C-section recovery: The first few days

C-section recovery: The first few days

We are searching data for your request:

Forums and discussions:
Manuals and reference books:
Data from registers:
Wait the end of the search in all databases.
Upon completion, a link will appear to access the found materials.

Narrator: Moments ago, Lori gave birth by c-section to her second child, 9 pound, 1 ounce Ryan James, at Paoli Hospital in Pennsylvania.

Nurse: How are you feeling, Lori?

Lori: Uh, like I had a baby – just a little shaky.

Narrator: Feeling your body shiver or shake is one of many common reactions to labor and birth. The pain medication you got during your c-section will wear off in a little while, at which point your doctor will give you something more.

Dr. Radhi Kakarla is Lori's obstetrician.

Doctor: I tell our patients that it is a major abdominal surgery, and it can take about two weeks to feel about 75 percent of what they normally feel, and it can take a full six to eight weeks for full recovery.

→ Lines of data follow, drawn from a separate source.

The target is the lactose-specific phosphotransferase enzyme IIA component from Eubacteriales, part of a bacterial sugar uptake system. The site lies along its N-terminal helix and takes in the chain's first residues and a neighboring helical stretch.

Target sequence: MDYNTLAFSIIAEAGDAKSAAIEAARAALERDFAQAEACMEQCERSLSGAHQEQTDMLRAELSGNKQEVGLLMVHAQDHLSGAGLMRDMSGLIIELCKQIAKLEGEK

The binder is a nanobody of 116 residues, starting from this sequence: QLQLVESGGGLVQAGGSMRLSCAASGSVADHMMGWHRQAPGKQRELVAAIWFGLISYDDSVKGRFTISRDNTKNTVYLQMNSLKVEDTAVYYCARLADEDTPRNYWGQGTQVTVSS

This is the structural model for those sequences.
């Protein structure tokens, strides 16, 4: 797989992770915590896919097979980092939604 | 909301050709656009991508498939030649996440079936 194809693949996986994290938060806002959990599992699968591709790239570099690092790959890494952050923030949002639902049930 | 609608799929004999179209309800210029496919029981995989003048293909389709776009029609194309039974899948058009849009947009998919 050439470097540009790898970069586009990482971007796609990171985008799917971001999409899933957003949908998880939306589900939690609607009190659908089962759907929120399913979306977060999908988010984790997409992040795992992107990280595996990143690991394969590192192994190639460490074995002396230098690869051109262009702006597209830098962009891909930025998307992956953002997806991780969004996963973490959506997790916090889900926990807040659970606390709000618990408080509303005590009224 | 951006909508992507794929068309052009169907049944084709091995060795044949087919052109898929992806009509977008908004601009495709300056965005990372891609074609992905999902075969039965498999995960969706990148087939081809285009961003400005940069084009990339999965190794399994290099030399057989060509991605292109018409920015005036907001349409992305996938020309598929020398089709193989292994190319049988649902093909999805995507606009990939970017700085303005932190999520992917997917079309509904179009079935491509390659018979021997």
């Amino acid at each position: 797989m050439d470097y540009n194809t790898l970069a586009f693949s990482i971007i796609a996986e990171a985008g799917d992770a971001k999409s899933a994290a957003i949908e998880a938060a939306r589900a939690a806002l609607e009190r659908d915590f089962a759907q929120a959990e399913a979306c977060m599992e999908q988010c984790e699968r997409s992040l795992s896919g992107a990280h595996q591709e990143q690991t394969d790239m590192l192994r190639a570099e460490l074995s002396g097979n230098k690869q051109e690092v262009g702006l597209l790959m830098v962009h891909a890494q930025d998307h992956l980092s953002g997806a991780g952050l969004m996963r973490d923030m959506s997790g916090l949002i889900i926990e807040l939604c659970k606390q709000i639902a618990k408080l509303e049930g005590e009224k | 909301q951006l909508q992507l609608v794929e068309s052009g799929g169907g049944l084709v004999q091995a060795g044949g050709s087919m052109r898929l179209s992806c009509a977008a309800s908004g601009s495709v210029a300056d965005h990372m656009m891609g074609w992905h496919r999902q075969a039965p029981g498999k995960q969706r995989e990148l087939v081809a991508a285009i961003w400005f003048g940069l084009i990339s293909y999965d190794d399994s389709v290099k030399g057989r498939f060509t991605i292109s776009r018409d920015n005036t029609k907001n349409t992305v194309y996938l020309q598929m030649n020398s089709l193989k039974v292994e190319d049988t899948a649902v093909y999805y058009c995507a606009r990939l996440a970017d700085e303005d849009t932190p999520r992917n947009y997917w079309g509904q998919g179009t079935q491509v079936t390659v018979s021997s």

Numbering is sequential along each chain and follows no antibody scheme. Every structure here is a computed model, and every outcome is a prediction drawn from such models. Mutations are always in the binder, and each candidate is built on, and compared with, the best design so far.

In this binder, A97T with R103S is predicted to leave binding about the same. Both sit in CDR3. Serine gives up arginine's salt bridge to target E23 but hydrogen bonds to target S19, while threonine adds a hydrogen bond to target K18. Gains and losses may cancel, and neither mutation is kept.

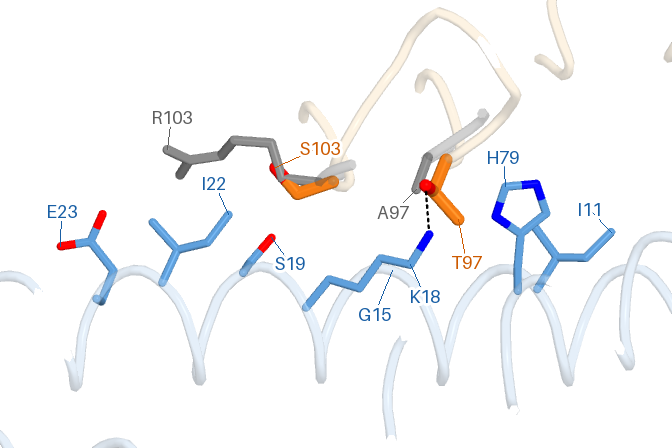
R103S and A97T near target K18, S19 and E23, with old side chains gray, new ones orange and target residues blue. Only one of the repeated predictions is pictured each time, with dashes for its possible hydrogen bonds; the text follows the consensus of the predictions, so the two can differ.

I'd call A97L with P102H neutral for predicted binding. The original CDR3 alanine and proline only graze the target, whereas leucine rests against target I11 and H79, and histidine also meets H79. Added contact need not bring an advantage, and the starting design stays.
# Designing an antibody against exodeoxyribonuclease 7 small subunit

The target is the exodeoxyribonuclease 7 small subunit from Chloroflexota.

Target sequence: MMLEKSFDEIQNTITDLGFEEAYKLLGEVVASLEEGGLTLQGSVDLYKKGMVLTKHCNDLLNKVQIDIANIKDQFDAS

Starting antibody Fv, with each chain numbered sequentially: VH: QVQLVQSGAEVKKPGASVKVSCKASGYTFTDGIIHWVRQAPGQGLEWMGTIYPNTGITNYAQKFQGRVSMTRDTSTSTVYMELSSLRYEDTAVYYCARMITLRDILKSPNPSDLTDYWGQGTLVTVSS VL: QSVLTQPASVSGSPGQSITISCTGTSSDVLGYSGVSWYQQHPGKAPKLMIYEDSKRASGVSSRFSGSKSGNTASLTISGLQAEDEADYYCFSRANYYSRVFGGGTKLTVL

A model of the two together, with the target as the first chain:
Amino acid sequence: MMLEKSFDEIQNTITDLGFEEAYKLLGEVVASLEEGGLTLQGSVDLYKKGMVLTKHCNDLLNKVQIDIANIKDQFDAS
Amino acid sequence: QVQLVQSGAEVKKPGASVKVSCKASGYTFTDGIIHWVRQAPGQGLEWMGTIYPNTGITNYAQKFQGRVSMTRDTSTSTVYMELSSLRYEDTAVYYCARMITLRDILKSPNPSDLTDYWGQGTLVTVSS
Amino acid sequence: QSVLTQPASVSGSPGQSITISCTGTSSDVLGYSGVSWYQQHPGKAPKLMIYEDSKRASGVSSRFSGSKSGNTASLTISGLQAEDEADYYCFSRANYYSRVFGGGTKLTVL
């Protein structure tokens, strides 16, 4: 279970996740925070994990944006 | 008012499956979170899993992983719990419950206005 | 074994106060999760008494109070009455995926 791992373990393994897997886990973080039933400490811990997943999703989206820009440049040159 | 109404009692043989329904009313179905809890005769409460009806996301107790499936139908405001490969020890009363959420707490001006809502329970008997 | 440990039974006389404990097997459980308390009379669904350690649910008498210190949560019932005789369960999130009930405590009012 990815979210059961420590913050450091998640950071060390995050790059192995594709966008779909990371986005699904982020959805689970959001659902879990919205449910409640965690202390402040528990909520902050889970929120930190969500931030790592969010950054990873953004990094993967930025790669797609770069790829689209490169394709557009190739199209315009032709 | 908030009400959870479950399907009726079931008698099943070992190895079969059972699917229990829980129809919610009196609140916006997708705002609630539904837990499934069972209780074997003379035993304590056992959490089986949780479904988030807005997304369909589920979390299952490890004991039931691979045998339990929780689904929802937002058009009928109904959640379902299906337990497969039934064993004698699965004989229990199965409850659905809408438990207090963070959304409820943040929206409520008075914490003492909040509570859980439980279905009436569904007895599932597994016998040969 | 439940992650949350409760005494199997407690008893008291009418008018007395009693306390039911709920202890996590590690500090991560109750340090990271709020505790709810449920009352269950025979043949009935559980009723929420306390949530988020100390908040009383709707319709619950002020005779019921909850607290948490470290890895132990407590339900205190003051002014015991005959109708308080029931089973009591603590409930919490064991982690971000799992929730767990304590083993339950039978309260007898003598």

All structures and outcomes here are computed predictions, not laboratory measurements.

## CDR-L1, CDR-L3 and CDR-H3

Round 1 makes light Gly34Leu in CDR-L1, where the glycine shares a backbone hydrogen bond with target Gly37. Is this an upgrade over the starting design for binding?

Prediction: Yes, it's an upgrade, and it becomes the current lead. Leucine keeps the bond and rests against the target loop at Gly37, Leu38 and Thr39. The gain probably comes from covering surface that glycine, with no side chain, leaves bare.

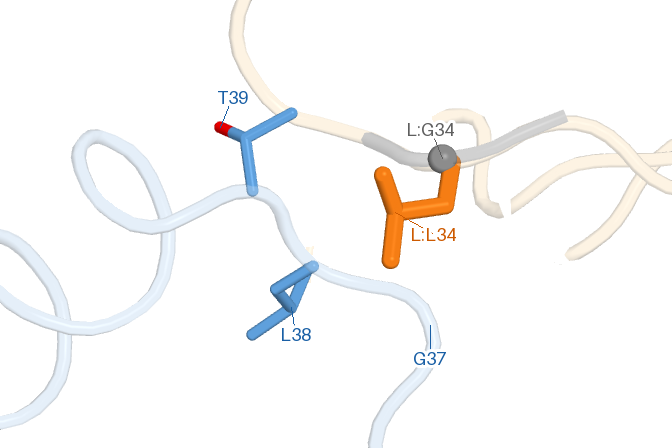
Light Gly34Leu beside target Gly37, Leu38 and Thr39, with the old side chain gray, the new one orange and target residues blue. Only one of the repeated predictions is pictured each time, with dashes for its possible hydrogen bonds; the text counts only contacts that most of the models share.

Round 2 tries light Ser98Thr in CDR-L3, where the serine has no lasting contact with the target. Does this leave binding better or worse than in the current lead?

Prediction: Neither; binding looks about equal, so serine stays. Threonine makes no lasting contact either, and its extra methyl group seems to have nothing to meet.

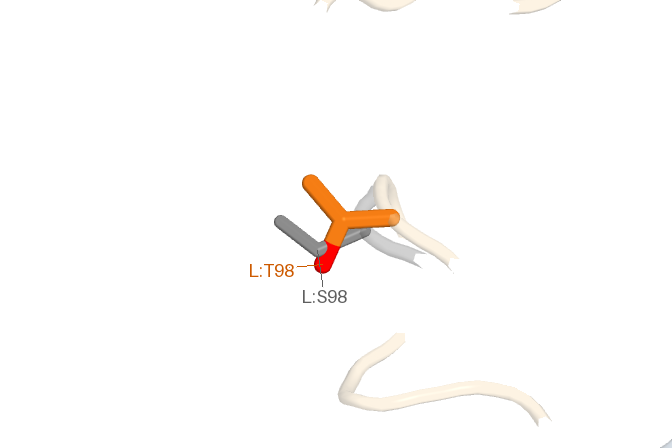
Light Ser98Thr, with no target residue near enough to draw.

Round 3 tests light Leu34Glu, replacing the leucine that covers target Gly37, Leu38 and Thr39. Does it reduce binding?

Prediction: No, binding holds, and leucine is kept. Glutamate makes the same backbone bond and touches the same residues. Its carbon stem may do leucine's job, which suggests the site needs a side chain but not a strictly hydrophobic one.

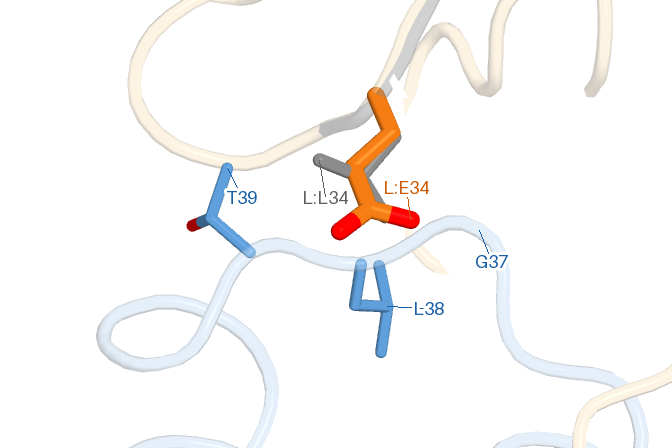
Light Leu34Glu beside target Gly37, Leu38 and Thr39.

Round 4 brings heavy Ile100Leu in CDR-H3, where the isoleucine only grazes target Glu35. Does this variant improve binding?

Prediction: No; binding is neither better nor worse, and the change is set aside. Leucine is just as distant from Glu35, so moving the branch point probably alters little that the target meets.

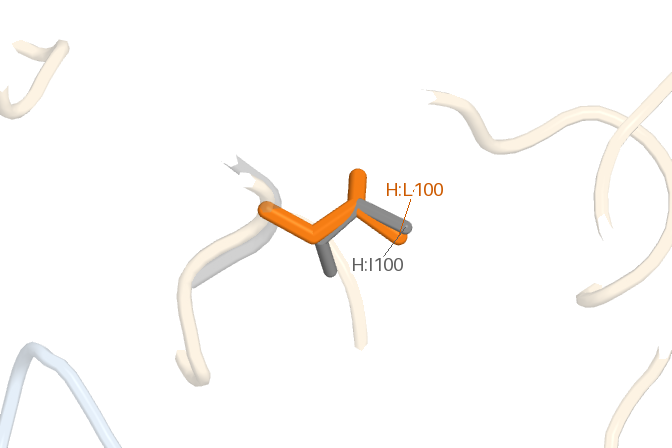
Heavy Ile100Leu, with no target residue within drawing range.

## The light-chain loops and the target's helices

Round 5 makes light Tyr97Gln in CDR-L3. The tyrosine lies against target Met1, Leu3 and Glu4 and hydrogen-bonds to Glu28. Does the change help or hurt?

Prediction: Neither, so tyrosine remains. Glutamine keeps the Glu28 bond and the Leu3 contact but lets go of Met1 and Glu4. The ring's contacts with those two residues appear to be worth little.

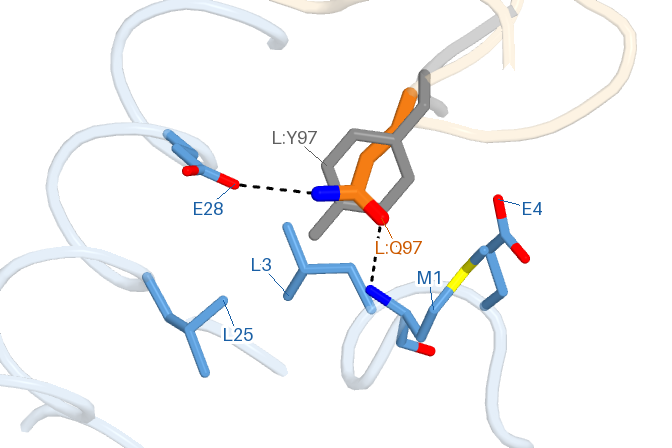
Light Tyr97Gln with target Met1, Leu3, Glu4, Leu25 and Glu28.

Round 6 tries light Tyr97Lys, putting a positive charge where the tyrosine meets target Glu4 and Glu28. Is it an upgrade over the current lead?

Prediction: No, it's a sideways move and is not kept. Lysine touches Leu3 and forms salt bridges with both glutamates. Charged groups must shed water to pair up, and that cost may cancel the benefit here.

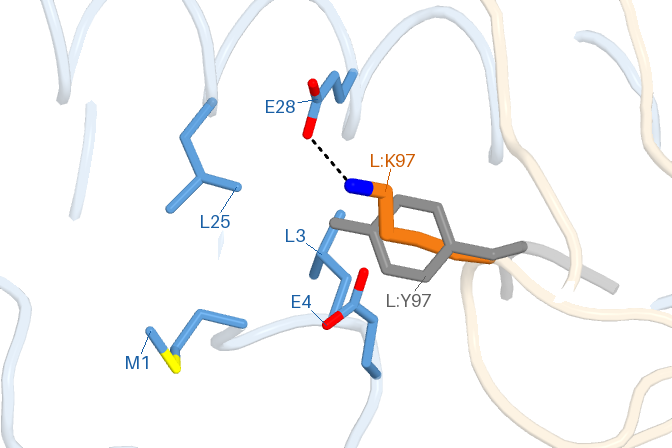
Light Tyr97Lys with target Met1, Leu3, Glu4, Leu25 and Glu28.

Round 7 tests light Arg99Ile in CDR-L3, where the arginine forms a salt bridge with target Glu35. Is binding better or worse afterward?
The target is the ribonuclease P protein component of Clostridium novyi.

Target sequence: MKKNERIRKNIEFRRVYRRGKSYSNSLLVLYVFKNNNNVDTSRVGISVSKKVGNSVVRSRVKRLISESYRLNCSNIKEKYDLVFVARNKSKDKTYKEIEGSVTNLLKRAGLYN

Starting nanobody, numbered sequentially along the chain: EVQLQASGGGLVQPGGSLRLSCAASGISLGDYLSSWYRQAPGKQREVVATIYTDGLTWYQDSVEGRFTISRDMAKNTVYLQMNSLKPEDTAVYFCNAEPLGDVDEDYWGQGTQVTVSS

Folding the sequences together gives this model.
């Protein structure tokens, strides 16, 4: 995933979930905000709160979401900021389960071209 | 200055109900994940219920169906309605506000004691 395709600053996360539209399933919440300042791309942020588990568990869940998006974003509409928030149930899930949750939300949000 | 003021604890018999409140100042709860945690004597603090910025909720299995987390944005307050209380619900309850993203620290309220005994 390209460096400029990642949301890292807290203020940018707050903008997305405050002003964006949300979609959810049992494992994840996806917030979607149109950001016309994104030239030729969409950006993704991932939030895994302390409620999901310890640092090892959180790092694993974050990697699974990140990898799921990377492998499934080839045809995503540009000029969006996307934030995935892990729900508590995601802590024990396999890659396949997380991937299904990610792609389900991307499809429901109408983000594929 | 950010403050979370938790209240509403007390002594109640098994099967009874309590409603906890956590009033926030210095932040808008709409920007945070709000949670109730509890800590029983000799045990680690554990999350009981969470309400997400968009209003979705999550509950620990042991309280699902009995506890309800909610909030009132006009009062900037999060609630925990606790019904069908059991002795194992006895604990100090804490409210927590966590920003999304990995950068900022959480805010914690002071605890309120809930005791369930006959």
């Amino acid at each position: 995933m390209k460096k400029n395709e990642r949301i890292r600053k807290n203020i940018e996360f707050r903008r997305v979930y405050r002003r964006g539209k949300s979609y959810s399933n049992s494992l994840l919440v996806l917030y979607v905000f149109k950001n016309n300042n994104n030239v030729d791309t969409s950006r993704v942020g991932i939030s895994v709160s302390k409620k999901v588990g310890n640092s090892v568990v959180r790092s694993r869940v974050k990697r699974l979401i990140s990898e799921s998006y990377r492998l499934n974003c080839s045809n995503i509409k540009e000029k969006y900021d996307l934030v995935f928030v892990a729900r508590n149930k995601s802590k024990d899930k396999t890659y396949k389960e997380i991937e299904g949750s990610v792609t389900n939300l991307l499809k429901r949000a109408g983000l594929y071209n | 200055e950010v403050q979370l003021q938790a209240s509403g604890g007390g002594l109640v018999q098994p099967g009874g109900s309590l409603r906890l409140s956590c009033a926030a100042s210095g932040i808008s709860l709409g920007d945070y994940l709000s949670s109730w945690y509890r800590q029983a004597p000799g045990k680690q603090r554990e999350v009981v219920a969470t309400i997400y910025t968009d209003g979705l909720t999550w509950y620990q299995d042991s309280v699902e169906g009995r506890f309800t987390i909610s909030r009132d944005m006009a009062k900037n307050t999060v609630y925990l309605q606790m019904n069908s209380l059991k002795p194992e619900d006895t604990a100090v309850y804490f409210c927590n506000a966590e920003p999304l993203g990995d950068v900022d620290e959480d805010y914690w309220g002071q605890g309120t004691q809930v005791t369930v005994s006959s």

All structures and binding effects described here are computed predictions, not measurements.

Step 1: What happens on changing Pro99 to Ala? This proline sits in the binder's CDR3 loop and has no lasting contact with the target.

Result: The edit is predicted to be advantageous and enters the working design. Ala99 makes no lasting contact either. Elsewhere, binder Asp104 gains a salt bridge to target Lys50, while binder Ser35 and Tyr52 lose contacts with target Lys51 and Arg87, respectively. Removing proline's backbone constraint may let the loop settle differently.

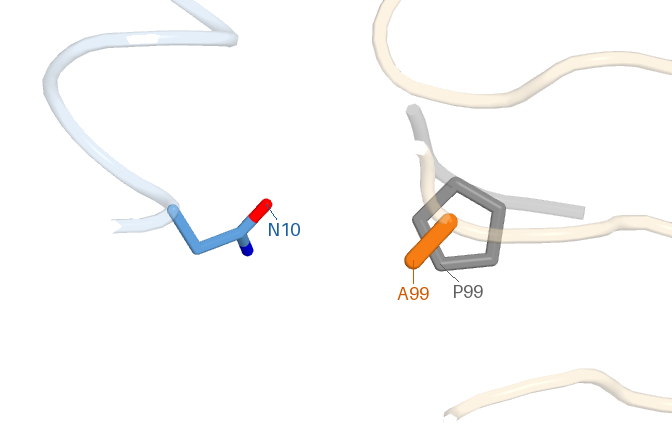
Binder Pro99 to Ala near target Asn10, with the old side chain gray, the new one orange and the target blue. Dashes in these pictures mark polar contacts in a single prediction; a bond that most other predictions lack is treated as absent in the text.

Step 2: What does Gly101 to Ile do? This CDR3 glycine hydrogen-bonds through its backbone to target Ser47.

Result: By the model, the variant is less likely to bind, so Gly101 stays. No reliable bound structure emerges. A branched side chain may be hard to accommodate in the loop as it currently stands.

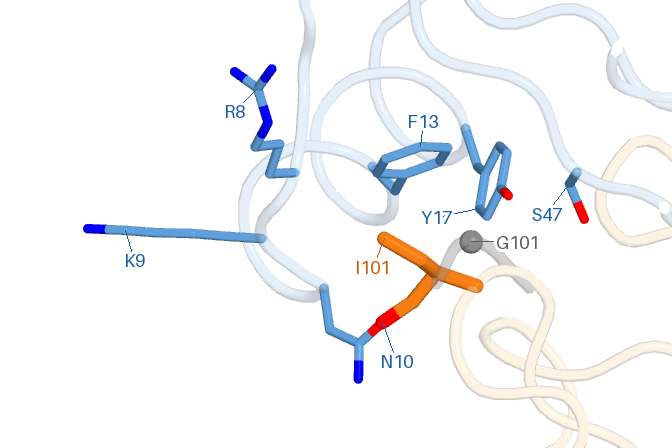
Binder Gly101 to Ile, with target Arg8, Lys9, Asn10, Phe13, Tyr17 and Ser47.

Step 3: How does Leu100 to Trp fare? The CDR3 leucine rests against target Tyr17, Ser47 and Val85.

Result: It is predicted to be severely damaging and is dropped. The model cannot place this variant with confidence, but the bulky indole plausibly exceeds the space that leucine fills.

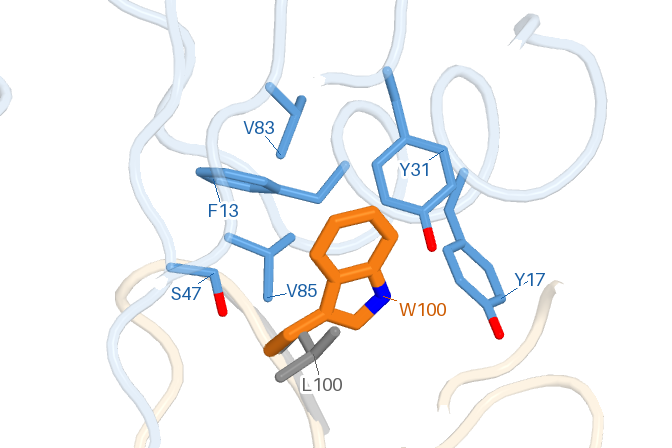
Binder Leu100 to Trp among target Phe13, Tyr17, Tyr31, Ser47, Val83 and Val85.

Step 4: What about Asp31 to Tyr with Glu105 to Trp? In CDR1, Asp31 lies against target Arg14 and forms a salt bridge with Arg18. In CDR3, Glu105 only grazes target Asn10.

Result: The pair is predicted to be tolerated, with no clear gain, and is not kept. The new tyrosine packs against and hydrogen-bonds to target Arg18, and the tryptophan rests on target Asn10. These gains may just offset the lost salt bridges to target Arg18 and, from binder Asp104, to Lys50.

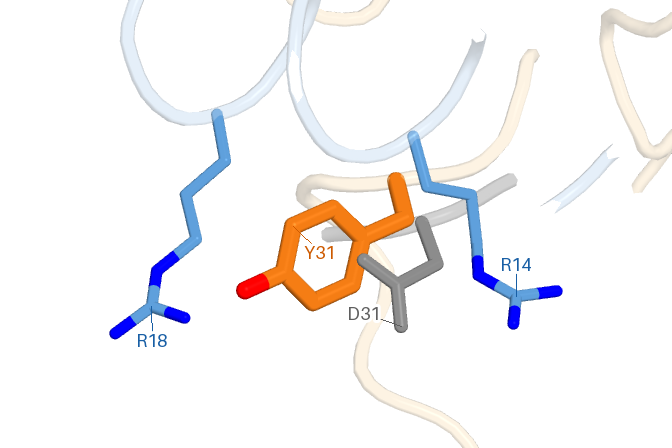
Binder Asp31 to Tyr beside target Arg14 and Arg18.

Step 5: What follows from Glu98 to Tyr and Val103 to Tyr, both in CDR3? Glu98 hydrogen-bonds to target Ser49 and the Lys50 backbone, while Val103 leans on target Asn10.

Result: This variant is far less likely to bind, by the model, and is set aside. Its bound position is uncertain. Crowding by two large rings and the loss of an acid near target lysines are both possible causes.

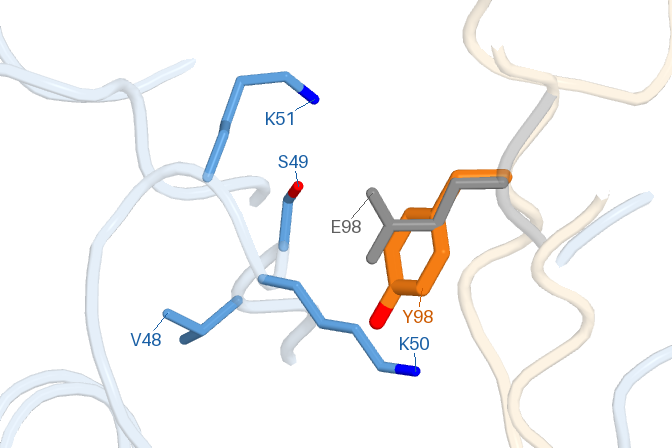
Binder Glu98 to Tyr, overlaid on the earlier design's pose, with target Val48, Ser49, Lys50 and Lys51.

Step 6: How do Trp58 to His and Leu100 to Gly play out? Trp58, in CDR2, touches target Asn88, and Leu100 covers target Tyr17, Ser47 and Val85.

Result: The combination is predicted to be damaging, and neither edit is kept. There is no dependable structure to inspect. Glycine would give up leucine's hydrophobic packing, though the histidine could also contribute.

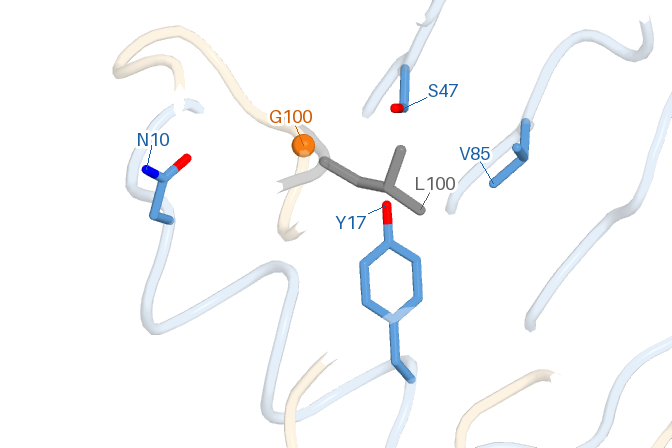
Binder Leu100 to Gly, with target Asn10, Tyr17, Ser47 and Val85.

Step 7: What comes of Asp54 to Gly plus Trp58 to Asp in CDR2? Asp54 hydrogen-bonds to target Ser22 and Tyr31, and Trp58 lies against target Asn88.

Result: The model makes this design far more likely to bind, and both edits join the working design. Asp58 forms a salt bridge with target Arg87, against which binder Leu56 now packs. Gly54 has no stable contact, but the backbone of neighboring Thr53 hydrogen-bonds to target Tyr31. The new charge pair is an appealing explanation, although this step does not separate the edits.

Most women who give birth by c-section will spend three to four days in the hospital being medically monitored and recovering from what is a significant surgical procedure. In the first hours after her c-section, Lori will get pain relief from periodic doses of morphine and ibuprofen delivered through her IV line.

Nurse: Tomorrow we can start taking medication by mouth.

Doctor: We want to make sure that their pain is well controlled, first and foremost. The pain is fairly significant, and I think everybody's pain thresholds are different.

Narrator: You'll begin a liquid diet the first day, and if you tolerate that well, you'll move on to solid foods.

It's important to rest and stay hydrated in order to heal and to help your milk supply come in if you're planning to breastfeed.

Some c-section moms find it easier to nurse their babies in a football hold since nursing in the cross-cradle position can put pressure on the incision.

Within 12 to 18 hours of your c-section, your nurse will want you to try standing up and sitting in a chair. Once you're standing with assistance, the Foley catheter that was inserted into your bladder prior to surgery is removed and you can shower.

At this point after surgery, most moms are taking ibuprofen and a prescription painkiller. Lori tried to control her pain with just ibuprofen at first.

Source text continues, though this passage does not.